__WHAT NEEDS TO BE DONE__: With the pictures omitted, repeat exactly the lines below starting with the line that has "Round 2 tries" and going on through the line that has "Round 4 introduces".

EXCERPTED DATA section start

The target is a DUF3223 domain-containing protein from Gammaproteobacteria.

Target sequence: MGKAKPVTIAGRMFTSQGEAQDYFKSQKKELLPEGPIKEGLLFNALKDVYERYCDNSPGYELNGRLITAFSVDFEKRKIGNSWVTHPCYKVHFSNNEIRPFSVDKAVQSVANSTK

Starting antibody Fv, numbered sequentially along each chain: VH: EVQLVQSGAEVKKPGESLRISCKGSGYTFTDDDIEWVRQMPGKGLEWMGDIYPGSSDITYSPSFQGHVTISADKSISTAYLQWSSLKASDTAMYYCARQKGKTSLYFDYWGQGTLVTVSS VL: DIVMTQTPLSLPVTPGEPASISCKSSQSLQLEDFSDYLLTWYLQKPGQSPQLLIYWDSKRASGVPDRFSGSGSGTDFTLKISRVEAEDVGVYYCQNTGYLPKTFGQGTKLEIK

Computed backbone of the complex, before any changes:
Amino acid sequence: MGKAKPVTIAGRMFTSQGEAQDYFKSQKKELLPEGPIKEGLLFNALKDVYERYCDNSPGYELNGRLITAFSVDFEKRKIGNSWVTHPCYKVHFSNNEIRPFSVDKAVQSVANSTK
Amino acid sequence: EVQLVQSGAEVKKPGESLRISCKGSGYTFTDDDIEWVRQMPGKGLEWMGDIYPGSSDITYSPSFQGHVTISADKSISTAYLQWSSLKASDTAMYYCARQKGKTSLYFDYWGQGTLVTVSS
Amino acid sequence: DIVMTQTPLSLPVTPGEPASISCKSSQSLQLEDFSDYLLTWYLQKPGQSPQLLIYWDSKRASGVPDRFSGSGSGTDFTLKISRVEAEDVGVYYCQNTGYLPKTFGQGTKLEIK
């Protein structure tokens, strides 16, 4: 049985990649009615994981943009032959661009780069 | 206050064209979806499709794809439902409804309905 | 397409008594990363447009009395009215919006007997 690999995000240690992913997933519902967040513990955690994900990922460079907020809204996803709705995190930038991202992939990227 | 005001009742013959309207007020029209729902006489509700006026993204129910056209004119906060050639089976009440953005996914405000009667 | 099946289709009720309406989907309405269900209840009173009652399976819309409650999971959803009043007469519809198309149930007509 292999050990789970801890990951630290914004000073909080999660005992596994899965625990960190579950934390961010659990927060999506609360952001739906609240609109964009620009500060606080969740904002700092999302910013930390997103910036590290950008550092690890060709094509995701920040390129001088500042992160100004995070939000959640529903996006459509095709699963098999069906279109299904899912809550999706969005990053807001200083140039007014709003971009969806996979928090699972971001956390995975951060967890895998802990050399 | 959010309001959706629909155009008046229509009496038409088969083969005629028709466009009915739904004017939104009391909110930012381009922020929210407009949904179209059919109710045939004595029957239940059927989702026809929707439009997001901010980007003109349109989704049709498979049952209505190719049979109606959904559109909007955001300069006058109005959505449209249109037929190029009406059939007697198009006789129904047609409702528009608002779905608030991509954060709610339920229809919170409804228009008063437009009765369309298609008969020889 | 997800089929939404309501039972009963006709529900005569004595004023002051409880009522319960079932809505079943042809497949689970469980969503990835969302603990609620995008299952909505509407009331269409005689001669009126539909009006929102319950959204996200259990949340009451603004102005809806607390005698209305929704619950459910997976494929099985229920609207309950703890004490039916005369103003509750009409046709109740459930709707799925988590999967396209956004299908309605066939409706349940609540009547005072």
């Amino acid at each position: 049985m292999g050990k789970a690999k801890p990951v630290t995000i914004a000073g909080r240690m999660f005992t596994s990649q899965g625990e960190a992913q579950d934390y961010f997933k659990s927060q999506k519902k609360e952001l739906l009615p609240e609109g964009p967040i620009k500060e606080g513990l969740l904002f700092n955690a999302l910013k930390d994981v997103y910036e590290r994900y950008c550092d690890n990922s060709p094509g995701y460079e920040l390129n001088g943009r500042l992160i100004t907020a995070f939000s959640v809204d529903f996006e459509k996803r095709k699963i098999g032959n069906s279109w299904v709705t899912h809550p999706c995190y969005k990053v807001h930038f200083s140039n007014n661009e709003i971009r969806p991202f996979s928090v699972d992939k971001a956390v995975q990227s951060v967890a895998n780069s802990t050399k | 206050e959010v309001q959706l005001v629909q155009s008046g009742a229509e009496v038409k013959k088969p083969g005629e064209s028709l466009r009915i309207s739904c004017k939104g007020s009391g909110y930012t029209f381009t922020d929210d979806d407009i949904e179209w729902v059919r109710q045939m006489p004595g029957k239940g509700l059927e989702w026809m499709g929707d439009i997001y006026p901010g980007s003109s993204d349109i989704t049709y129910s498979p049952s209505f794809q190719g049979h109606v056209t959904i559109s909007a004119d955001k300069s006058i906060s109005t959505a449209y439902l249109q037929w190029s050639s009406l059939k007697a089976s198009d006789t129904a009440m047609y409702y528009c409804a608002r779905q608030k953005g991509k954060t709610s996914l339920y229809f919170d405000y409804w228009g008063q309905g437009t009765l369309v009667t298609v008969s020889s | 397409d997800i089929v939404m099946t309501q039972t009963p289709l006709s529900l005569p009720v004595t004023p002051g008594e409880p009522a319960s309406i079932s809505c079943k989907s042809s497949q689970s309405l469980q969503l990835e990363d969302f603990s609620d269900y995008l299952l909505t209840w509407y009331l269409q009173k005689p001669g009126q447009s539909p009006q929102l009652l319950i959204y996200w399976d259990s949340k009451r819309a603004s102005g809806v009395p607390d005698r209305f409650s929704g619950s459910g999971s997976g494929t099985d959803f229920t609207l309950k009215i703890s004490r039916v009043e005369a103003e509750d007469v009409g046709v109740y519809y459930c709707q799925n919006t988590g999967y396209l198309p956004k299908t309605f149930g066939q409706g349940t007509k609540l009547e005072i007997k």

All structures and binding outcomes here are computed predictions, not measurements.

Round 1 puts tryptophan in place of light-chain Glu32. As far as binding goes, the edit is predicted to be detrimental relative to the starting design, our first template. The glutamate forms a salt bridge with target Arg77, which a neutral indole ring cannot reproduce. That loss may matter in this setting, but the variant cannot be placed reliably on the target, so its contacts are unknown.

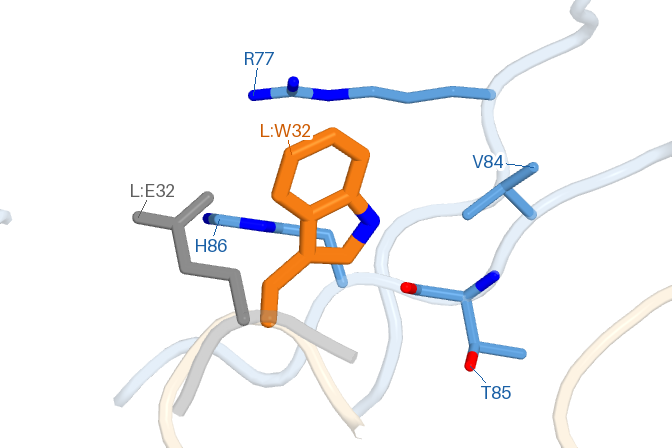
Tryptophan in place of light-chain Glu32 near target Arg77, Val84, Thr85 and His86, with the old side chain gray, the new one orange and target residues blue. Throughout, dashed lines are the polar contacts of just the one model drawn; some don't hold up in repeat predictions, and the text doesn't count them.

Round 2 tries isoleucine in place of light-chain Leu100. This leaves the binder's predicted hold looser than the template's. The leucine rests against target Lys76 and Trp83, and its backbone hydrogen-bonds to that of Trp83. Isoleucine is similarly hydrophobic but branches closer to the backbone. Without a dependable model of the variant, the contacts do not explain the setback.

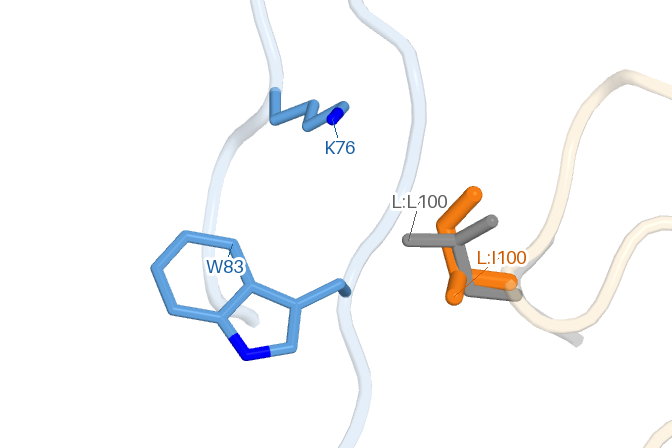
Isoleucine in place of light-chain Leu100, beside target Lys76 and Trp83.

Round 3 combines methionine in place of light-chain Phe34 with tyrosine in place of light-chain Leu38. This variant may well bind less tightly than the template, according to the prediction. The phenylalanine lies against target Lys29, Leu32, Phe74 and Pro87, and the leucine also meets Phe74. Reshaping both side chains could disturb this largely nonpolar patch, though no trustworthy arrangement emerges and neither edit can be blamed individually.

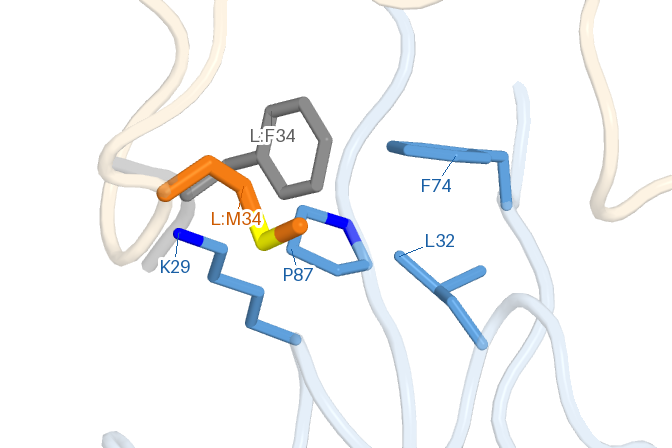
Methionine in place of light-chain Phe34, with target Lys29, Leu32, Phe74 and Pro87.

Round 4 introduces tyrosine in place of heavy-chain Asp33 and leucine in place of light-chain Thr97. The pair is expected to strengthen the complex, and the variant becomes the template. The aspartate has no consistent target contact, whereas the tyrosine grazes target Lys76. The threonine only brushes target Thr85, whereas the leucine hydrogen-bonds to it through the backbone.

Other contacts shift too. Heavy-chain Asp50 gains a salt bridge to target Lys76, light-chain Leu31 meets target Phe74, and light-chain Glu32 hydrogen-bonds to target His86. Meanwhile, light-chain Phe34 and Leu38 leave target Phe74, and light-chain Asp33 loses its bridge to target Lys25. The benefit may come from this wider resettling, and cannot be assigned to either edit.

EXCERPTED DATA section end

__RESULT__:
Round 2 tries isoleucine in place of light-chain Leu100. This leaves the binder's predicted hold looser than the template's. The leucine rests against target Lys76 and Trp83, and its backbone hydrogen-bonds to that of Trp83. Isoleucine is similarly hydrophobic but branches closer to the backbone. Without a dependable model of the variant, the contacts do not explain the setback.

Isoleucine in place of light-chain Leu100, beside target Lys76 and Trp83.

Round 3 combines methionine in place of light-chain Phe34 with tyrosine in place of light-chain Leu38. This variant may well bind less tightly than the template, according to the prediction. The phenylalanine lies against target Lys29, Leu32, Phe74 and Pro87, and the leucine also meets Phe74. Reshaping both side chains could disturb this largely nonpolar patch, though no trustworthy arrangement emerges and neither edit can be blamed individually.

Methionine in place of light-chain Phe34, with target Lys29, Leu32, Phe74 and Pro87.

Round 4 introduces tyrosine in place of heavy-chain Asp33 and leucine in place of light-chain Thr97. The pair is expected to strengthen the complex, and the variant becomes the template. The aspartate has no consistent target contact, whereas the tyrosine grazes target Lys76. The threonine only brushes target Thr85, whereas the leucine hydrogen-bonds to it through the backbone.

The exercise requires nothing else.